■ Material shown ■
########################################
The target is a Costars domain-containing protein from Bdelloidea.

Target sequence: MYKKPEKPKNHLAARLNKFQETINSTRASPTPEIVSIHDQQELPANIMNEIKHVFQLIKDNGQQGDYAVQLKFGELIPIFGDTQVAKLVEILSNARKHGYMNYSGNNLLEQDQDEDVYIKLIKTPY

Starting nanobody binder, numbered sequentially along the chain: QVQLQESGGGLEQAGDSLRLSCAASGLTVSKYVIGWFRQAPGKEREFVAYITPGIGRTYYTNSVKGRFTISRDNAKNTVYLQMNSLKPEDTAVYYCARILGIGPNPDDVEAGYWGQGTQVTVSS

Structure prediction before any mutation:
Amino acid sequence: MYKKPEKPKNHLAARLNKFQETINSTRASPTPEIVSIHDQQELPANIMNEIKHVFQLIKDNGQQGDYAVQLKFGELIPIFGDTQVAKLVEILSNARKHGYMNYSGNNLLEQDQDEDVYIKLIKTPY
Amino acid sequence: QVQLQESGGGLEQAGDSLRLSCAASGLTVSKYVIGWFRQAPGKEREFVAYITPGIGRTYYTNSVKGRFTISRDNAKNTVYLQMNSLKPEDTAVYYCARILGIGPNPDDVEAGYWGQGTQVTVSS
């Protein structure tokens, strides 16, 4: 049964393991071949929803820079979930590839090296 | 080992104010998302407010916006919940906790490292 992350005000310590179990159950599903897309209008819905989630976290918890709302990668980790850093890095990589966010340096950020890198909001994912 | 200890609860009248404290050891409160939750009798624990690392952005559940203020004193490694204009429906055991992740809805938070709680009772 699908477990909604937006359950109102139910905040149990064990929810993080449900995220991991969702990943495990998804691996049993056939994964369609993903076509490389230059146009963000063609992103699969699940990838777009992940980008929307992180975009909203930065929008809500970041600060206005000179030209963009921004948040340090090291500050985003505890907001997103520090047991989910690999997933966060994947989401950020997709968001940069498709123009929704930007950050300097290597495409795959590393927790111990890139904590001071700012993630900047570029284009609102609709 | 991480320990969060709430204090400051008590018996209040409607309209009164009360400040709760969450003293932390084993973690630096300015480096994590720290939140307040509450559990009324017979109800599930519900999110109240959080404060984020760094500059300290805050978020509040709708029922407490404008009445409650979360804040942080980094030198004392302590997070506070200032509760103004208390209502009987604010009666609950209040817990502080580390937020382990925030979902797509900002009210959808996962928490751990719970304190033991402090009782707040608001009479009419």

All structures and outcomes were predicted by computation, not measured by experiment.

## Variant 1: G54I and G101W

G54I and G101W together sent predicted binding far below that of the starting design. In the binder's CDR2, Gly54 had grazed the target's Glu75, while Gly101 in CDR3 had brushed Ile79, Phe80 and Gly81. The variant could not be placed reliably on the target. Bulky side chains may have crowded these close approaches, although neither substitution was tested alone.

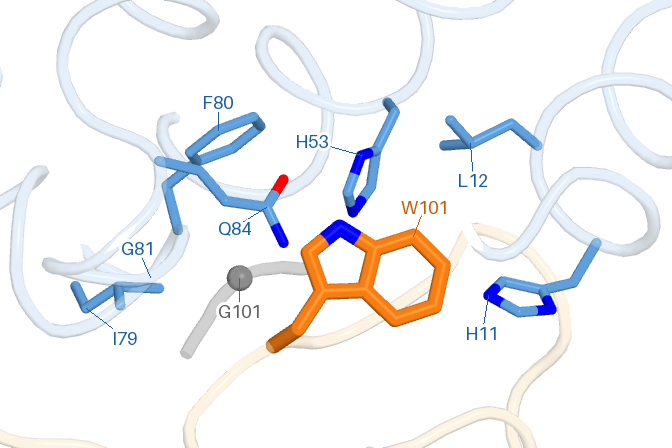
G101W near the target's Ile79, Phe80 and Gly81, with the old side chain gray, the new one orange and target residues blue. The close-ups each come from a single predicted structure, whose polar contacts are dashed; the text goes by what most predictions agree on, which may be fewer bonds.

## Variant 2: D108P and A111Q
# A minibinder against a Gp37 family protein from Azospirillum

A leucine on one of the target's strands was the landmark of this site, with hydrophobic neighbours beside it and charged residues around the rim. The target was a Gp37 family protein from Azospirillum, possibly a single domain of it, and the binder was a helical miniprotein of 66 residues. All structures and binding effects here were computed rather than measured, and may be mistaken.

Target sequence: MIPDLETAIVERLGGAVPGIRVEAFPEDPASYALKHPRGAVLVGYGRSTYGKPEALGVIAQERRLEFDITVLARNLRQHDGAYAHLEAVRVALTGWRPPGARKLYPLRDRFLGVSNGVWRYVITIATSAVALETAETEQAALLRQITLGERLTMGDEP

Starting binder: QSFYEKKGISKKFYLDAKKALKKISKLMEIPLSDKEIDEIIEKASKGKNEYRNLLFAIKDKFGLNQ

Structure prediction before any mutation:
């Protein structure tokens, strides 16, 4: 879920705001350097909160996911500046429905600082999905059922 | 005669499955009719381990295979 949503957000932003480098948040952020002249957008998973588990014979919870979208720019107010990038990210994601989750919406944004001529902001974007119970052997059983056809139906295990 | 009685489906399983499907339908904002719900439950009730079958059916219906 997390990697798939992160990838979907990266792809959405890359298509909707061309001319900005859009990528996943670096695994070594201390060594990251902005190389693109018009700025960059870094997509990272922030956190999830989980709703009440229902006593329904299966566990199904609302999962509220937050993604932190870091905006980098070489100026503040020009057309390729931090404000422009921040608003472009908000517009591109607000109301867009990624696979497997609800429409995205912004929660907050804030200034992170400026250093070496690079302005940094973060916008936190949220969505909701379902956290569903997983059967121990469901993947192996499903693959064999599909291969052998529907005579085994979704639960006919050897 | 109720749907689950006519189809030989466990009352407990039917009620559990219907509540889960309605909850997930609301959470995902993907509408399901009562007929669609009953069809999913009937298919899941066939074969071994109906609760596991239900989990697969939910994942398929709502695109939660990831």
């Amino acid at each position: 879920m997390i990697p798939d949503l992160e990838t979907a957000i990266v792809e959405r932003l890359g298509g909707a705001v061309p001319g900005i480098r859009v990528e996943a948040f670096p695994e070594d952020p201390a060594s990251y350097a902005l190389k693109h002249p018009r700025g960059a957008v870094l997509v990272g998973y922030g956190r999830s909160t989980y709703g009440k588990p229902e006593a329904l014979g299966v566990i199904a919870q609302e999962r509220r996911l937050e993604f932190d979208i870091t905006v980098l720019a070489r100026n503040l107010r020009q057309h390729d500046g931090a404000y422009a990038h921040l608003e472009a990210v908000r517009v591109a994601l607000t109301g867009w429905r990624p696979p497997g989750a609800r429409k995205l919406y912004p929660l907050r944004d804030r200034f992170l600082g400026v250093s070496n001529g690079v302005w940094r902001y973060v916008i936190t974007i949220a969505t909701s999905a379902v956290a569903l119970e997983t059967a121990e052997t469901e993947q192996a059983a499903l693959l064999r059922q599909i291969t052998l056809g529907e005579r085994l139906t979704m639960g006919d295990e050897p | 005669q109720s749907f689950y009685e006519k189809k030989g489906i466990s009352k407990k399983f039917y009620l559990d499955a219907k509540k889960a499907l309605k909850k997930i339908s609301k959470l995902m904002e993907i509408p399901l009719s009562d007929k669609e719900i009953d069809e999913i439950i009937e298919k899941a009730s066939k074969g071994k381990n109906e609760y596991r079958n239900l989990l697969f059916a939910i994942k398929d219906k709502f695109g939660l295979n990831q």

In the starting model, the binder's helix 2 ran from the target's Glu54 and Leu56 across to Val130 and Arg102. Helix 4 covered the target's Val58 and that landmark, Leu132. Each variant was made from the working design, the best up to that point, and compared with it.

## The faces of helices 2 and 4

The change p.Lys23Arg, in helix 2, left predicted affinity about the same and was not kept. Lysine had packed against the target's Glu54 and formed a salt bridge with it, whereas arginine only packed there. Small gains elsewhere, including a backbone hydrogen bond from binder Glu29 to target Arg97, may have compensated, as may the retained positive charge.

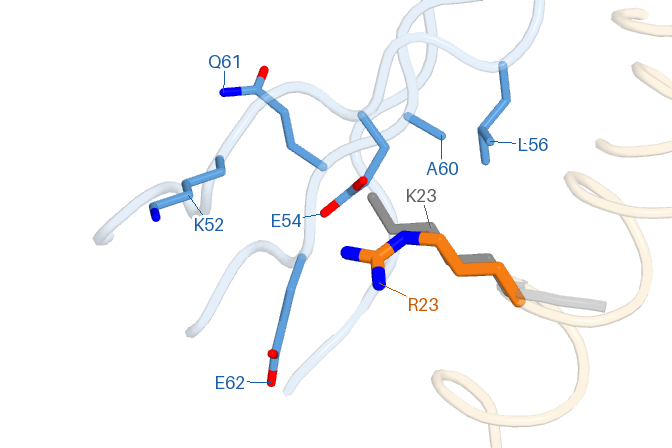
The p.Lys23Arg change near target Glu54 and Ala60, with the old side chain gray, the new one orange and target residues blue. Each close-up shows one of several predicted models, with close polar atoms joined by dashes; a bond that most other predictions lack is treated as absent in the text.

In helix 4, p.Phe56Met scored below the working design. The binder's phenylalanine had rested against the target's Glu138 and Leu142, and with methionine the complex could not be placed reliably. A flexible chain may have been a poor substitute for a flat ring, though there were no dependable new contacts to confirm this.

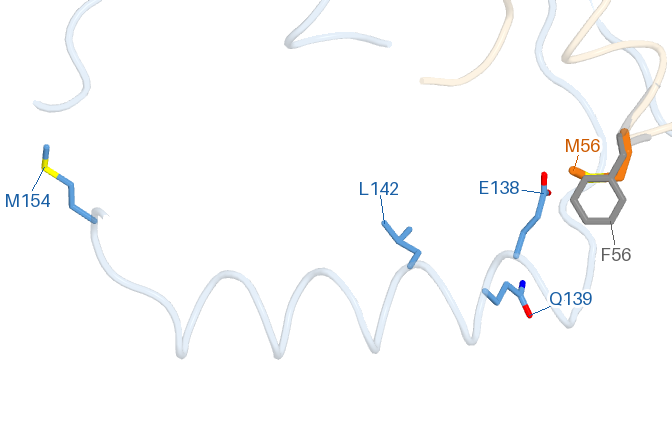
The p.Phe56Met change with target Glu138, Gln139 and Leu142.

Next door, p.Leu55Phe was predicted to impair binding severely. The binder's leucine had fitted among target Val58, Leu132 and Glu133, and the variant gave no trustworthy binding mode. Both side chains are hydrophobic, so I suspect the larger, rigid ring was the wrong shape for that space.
########################################
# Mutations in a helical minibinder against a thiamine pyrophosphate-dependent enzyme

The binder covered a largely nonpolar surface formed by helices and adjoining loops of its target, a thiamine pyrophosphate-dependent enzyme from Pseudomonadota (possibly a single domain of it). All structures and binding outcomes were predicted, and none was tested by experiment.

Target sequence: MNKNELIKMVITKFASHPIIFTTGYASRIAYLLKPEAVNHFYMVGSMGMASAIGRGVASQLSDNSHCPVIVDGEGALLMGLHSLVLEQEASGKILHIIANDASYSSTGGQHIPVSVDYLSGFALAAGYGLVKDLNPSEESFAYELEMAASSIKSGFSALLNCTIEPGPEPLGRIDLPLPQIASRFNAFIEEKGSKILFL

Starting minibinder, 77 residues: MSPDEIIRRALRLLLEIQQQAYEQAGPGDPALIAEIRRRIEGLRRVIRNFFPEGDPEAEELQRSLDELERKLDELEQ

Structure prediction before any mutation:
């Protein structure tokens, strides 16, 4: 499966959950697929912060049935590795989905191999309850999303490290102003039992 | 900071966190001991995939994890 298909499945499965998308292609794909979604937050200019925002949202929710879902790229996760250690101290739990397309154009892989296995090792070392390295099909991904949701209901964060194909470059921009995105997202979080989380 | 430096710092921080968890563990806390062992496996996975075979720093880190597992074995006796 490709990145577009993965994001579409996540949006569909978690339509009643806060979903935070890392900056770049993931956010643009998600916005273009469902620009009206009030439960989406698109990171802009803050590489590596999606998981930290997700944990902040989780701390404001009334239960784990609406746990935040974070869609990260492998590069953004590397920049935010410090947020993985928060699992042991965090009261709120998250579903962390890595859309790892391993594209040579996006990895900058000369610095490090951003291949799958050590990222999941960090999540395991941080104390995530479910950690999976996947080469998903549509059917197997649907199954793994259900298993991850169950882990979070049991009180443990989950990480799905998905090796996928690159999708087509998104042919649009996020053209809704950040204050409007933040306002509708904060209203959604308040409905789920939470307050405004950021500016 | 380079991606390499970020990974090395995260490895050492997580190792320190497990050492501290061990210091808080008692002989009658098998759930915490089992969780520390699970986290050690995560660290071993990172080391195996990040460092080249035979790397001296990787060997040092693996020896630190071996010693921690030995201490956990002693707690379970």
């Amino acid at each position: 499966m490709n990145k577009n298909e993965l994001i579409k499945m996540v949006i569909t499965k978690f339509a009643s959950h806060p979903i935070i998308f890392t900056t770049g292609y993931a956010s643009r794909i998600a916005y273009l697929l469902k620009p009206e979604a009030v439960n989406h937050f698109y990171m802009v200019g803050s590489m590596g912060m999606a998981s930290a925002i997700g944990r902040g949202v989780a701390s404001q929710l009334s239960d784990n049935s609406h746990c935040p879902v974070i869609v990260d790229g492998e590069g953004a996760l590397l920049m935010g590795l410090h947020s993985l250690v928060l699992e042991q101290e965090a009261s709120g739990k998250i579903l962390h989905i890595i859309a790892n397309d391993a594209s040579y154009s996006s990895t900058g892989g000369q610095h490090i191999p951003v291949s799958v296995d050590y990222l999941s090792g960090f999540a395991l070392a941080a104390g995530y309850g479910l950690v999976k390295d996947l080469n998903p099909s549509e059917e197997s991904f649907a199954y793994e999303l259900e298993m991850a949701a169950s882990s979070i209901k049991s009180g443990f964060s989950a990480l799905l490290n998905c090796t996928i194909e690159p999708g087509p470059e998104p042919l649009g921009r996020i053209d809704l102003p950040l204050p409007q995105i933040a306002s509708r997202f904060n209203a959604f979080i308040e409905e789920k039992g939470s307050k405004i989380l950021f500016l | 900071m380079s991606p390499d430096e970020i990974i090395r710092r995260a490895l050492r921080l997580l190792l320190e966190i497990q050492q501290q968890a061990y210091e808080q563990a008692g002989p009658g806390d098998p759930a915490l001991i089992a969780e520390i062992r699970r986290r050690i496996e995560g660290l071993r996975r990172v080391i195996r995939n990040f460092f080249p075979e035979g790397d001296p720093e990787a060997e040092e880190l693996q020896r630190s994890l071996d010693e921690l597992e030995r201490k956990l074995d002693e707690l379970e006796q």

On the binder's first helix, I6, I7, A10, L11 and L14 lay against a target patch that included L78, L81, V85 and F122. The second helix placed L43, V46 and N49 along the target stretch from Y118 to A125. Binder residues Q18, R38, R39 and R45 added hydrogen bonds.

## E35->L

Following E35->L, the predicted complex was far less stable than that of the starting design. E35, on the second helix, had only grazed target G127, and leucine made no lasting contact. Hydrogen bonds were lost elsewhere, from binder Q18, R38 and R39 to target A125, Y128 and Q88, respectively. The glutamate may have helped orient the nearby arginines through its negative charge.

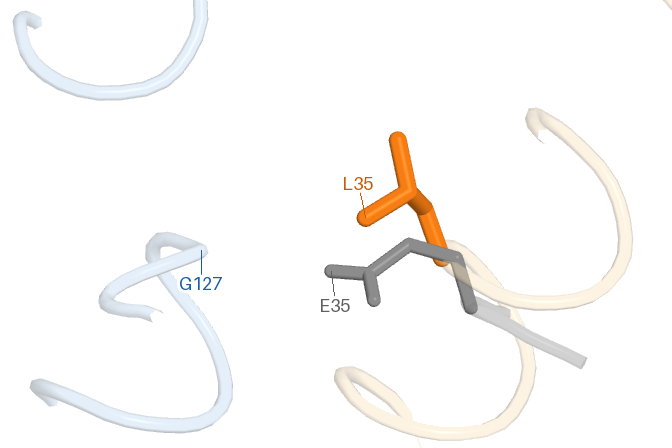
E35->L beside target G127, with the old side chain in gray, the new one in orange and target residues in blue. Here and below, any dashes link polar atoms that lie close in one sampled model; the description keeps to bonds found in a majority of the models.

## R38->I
########################################
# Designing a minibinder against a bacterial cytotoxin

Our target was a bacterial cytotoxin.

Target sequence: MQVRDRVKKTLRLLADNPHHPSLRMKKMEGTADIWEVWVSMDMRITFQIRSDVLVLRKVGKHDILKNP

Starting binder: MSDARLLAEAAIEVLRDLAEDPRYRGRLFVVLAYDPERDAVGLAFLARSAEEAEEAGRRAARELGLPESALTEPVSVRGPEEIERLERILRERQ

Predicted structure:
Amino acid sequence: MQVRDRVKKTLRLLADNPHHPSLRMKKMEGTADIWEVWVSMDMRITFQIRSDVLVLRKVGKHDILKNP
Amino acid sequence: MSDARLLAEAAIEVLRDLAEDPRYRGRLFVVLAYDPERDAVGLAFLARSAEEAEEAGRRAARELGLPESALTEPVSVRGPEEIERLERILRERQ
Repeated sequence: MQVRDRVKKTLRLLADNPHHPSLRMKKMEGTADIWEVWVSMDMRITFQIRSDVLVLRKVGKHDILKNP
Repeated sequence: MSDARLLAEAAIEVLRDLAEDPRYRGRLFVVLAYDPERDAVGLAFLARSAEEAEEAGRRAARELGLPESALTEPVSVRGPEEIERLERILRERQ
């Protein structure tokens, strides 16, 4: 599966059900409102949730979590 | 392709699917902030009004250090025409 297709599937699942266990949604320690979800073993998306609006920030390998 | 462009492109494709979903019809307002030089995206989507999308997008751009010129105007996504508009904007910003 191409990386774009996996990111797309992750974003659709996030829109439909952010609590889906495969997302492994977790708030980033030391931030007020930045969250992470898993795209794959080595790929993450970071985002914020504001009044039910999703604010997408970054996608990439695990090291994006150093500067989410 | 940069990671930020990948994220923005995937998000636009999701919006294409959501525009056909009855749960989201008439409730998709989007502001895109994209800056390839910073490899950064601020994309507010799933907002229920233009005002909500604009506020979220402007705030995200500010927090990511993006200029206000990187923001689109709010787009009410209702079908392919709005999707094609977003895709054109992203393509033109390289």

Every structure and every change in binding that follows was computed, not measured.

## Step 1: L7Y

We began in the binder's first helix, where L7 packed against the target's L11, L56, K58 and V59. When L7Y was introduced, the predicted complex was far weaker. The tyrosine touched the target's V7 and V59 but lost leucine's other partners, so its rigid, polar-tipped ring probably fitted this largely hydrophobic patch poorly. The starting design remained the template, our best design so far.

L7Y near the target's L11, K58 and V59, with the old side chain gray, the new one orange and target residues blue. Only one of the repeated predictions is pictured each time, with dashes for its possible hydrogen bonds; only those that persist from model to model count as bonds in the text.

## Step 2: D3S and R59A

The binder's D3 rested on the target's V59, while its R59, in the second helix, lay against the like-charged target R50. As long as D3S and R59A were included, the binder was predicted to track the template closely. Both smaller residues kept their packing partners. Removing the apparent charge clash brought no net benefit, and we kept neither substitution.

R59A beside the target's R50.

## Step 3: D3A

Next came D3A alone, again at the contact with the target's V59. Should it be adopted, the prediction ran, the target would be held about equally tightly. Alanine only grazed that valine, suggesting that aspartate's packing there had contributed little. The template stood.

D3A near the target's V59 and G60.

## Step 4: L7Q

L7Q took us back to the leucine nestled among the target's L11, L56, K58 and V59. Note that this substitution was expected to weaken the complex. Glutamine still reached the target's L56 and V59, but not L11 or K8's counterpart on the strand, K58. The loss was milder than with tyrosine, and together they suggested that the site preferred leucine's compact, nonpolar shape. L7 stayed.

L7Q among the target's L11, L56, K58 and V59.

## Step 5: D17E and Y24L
########################################
■ Exercise requirements ■
Extract each line from the entries above that contains the string "tested".

■ Exercise response ■
G54I and G101W together sent predicted binding far below that of the starting design. In the binder's CDR2, Gly54 had grazed the target's Glu75, while Gly101 in CDR3 had brushed Ile79, Phe80 and Gly81. The variant could not be placed reliably on the target. Bulky side chains may have crowded these close approaches, although neither substitution was tested alone.
The binder covered a largely nonpolar surface formed by helices and adjoining loops of its target, a thiamine pyrophosphate-dependent enzyme from Pseudomonadota (possibly a single domain of it). All structures and binding outcomes were predicted, and none was tested by experiment.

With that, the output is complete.